Andre Leon Talley, Anna Wintour, Demna Gvaslia, Dries Van Noten, Erdem Moralioglu, fashion, Forces of Fashion, Francesco Risso, Heron Preston, John Galliano, Joseph Altuzarra, Kevin Systrom, Marc Jacobs, Michael Kors, New York City, Rihanna, Simon Porte Jacquemus, Stella McCartney, Victoria Beckham, Virgil Abloh, Vogue
October 13, 2017
The following is a press release from Vogue:
Vogue has concluded its inaugural Forces of Fashion conference. The conference was the first event of its kind: for one day only in New York City (October 12, 2017), a series of intimate and informative dialogues between some of today’s most talented designers and the editors of Vogue took place. These conversations were no holds barred conversations and nothing was off the table; everything about what it means to be designing and working in 2017 was up for discussion. The day was sponsored by American Airlines, HP, and Milk.

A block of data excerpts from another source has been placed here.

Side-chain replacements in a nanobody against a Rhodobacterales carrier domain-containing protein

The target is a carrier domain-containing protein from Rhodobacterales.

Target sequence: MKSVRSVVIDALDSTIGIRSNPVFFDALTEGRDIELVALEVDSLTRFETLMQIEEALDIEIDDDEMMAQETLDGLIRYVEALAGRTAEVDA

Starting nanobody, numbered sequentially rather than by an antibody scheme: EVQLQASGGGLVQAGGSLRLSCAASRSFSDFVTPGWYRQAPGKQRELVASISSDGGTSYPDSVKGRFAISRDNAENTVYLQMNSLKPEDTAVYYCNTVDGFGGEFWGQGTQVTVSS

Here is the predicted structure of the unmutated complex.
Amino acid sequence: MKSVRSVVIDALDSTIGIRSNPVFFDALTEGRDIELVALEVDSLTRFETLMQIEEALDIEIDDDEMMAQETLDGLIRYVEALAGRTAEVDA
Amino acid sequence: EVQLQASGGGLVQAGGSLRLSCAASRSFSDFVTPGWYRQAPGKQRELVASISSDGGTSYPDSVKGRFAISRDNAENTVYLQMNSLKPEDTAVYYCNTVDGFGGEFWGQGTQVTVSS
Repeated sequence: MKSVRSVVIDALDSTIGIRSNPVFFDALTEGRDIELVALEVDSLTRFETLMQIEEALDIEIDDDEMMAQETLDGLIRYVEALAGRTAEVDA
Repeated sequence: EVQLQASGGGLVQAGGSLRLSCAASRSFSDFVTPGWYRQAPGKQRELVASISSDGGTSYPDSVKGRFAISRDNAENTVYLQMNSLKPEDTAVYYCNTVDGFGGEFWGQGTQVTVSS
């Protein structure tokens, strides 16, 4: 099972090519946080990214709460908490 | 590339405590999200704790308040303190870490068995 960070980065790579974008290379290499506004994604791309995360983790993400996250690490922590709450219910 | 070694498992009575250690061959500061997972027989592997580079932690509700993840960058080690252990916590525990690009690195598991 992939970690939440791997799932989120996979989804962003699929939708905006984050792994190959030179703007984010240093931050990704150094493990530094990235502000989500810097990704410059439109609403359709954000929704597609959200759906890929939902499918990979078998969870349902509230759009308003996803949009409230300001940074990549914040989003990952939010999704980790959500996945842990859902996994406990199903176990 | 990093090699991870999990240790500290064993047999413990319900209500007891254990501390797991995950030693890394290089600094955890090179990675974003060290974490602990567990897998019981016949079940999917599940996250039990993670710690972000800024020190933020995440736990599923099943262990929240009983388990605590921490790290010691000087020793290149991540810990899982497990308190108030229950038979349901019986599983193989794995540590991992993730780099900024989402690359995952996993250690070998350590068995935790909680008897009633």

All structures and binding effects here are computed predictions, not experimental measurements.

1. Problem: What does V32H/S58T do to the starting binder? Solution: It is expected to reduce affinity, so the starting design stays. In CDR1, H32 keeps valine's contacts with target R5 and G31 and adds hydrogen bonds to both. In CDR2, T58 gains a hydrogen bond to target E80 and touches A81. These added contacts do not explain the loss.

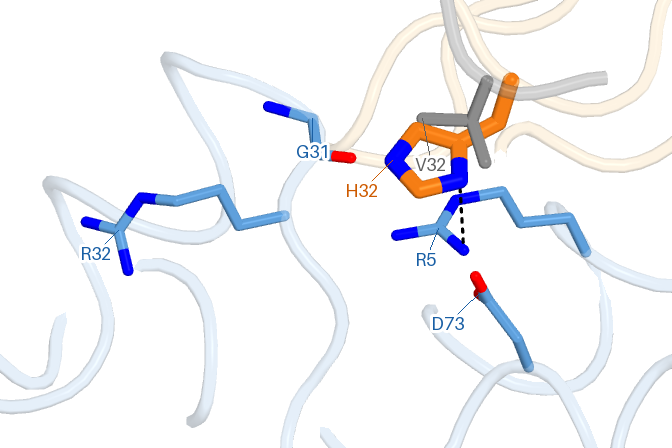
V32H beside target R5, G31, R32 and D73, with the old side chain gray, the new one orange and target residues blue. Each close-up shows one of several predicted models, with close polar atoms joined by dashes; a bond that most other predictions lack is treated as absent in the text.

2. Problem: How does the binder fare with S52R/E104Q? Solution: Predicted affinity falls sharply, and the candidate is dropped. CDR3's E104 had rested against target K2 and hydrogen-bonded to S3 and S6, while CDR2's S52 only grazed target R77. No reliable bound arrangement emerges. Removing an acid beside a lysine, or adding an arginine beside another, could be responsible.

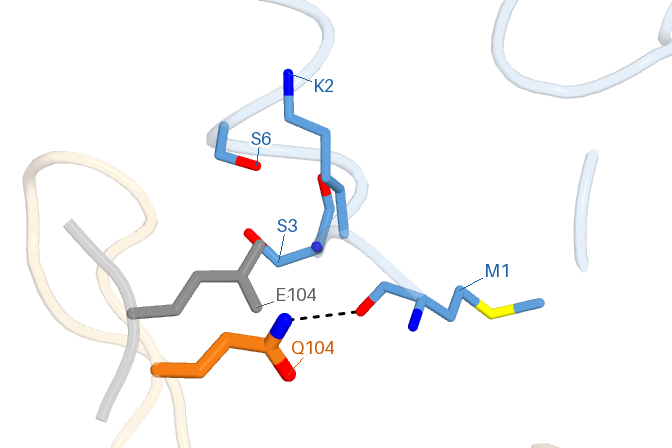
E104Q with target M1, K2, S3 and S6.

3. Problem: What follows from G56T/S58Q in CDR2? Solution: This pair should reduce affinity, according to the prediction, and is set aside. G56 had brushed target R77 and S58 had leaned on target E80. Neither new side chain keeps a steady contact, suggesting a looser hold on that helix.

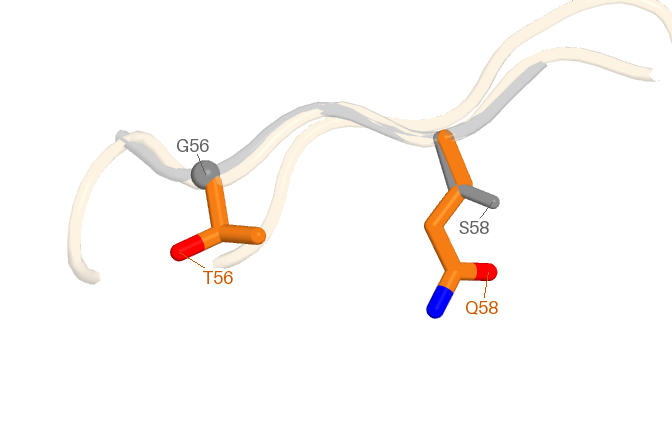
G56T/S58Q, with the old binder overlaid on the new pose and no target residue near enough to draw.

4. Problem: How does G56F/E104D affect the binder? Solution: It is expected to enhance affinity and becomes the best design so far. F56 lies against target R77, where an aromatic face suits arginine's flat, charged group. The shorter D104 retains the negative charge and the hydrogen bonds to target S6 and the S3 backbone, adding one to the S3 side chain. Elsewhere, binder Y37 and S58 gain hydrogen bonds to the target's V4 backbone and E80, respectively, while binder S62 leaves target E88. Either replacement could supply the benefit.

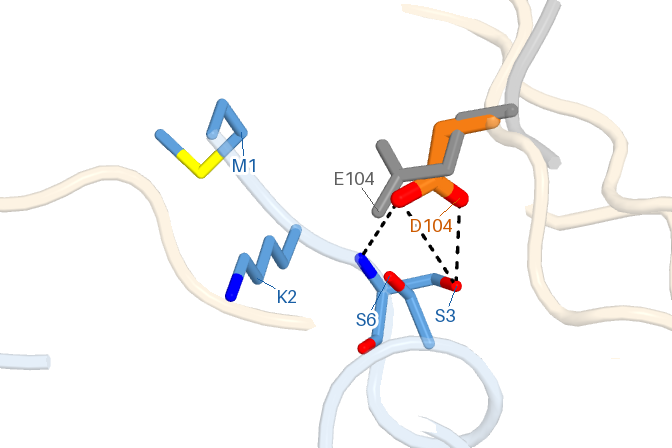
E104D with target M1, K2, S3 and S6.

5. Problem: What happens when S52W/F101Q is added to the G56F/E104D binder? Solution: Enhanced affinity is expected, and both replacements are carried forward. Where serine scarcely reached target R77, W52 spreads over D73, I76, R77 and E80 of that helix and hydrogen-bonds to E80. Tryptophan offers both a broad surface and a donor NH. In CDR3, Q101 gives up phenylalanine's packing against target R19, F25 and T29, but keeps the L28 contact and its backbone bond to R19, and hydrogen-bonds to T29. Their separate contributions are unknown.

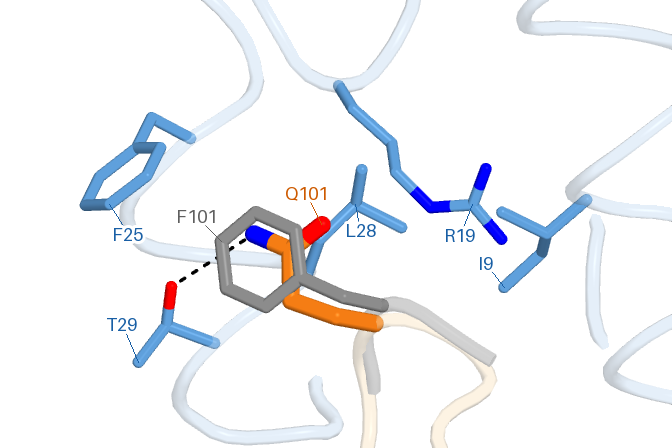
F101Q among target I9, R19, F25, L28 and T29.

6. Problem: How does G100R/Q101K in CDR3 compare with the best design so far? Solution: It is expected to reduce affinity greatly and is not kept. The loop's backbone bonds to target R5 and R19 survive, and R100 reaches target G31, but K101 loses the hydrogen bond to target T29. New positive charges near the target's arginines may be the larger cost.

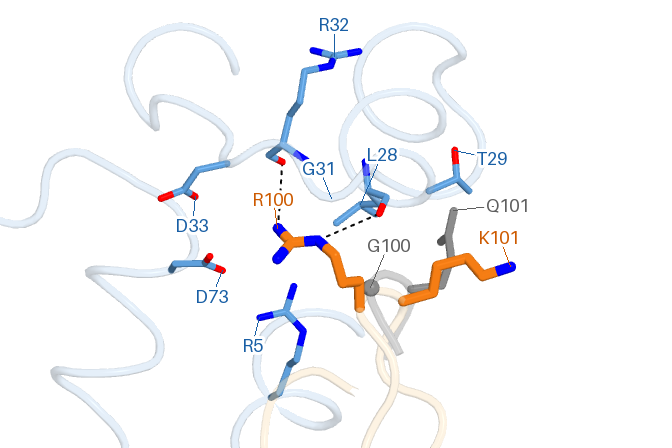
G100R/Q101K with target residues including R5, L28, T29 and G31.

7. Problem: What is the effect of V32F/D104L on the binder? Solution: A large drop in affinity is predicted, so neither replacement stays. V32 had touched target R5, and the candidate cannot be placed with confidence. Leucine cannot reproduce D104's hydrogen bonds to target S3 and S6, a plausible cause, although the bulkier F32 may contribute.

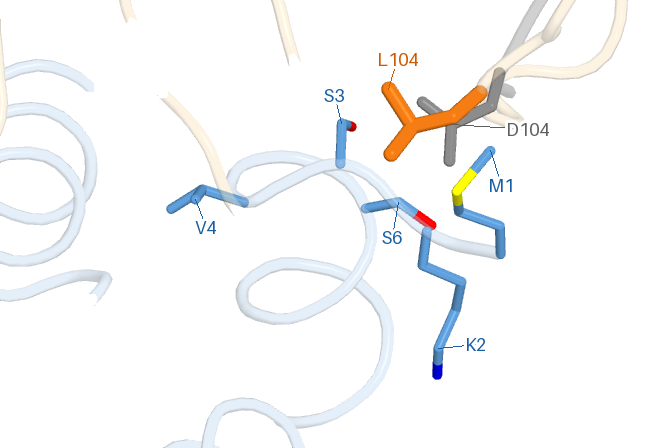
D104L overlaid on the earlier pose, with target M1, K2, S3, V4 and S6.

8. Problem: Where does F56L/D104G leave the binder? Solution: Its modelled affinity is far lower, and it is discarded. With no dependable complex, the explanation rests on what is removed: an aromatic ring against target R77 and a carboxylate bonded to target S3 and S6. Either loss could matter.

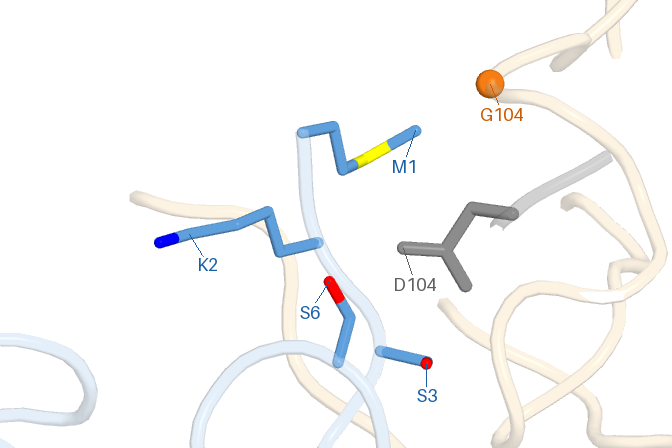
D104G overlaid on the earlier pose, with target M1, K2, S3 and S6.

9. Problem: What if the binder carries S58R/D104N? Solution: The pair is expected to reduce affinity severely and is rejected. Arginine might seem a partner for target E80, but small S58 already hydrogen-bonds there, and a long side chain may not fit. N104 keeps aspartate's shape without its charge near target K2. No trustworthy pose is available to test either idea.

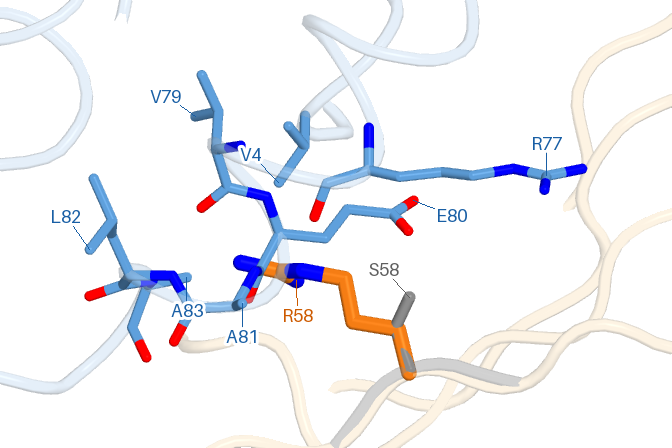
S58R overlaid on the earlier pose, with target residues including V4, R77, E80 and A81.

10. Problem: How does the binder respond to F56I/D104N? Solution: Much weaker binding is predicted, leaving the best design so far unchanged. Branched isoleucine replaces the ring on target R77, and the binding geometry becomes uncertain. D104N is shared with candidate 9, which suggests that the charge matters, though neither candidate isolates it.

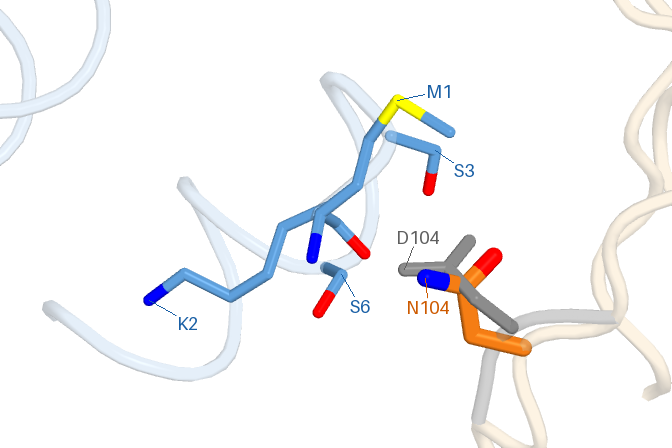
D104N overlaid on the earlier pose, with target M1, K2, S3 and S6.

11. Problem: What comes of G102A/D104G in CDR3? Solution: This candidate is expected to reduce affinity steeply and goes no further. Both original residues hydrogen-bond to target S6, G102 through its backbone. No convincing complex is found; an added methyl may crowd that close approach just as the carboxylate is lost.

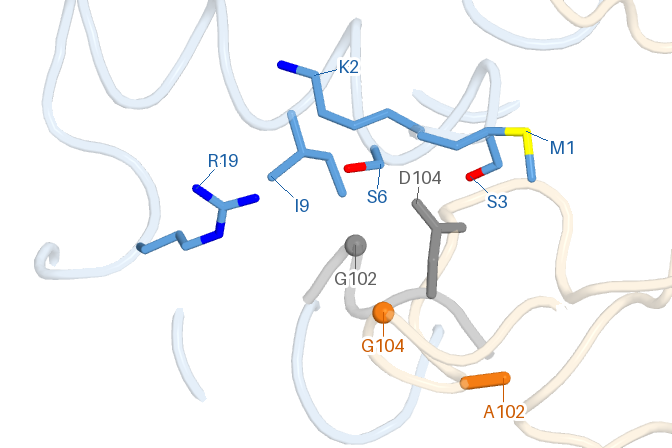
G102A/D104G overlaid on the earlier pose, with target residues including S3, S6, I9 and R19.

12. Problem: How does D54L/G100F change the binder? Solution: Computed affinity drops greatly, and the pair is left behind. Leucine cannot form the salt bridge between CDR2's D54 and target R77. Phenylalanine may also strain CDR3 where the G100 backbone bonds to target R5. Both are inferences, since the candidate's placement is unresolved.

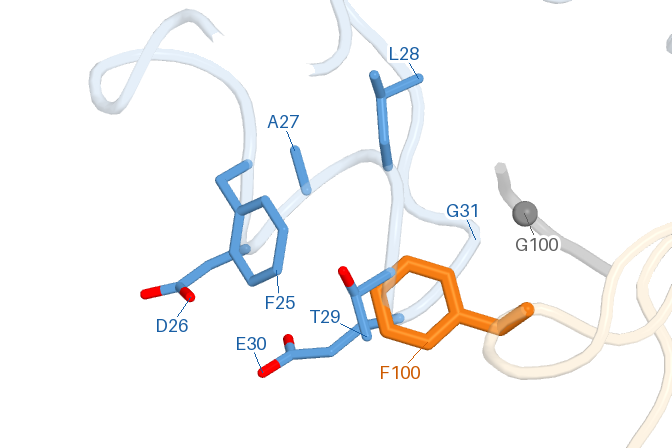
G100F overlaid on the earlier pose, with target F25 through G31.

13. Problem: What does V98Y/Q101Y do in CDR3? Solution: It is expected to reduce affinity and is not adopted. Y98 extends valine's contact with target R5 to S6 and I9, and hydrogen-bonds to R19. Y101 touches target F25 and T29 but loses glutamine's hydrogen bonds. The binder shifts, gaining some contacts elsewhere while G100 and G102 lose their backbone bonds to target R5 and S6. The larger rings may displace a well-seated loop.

After a whirlwind day of fashion talk (both colloquial and cerebral), Vogue’s first ever conference Forces of Fashion ended with clinks of champagne flutes. Seven hours prior, however, it was Vogue editor-in-chief and Condé Nast artistic director Anna Wintour who delivered a toast of her own. “Forces of Fashion is a testament, I think, to our capacity for change,” she announced in her morning address. “This is our 125th anniversary year, which marks a long time for any magazine to stay relevant and interesting.”
In the spirit of embracing the now, the audience included both guests (360 including students) who took their seats at 15th Street’s Milk Studios and conference-goers who streamed the experience via Facebook live. Those IRL attendees received little red pamphlets which contained the day’s program-–a fashionable assortment with back-to-back conversations from the likes of (in chronological order) Stella McCartney, Dries Van Noten, Marc Jacobs, Kevin Systrom (Instagram), Michael Kors,Francesco Risso (Marni), Natacha-Ramsay Levi (Chloe), Joseph Altuzarra, Erdem Moralioglu, Simon Porte Jacquemus,Victoria Beckham, John Galliano, Virgil Abloh, Heron Preston, Demna Gvaslia, and Rihanna.
Throughout the day, conversations ranged from social media, inheriting a fashion house, disruption, unpacking the concept of “cool” and (straight from the bad gal herself) the nature of being Rihanna. The ears’ of design students perked when John Galliano doled out technical tricks of the trade (hold a mirror to your croquis to see them in a new way) and nostalgic millennials delighted when Victoria Beckham spoke of her experience revisiting photos from her Posh days. “That was a hell of a PVC catsuit,” she quipped. Off-white’s Virgil Abloh pressed the importance of individuality, “Be yourself but be so specific so people can find you.” There was something for everyone.
Coming off of Rihanna, who proffered business tips like “If I can do your job better than you, then it’s a waste of my time to hire you,” everyone was inspired to be their bad self as they made their way down to the ground floor of Milk Studios for a cocktail hour. If there was a lack of things to look at (with the caliber of this crowd, there certainly wasn’t) guests could peruse a collection of landmark photography from the Vogue archives which lined the walls. Panel members and their onstage moderators—Vogue magazine’s best and brightest (Hamish Bowles, Chioma Nnadi, Sarah Mower, André Leon Talley, Sally Singer, Nicole Phelps, Virginia Smith, Luke Leitch, Mark Holgate, and Selby Drummond)—gathered, inspired by the day’s dialogue which continued on throughout the evening.
As the day wound down, one of John Galliano’s remarks from the afternoon seemed to reverberate: “glamour doesn’t exist without an audience.” At the time, he was speaking of fashion as a shared experience but with an audience like today’s, glamour seemed to be everywhere.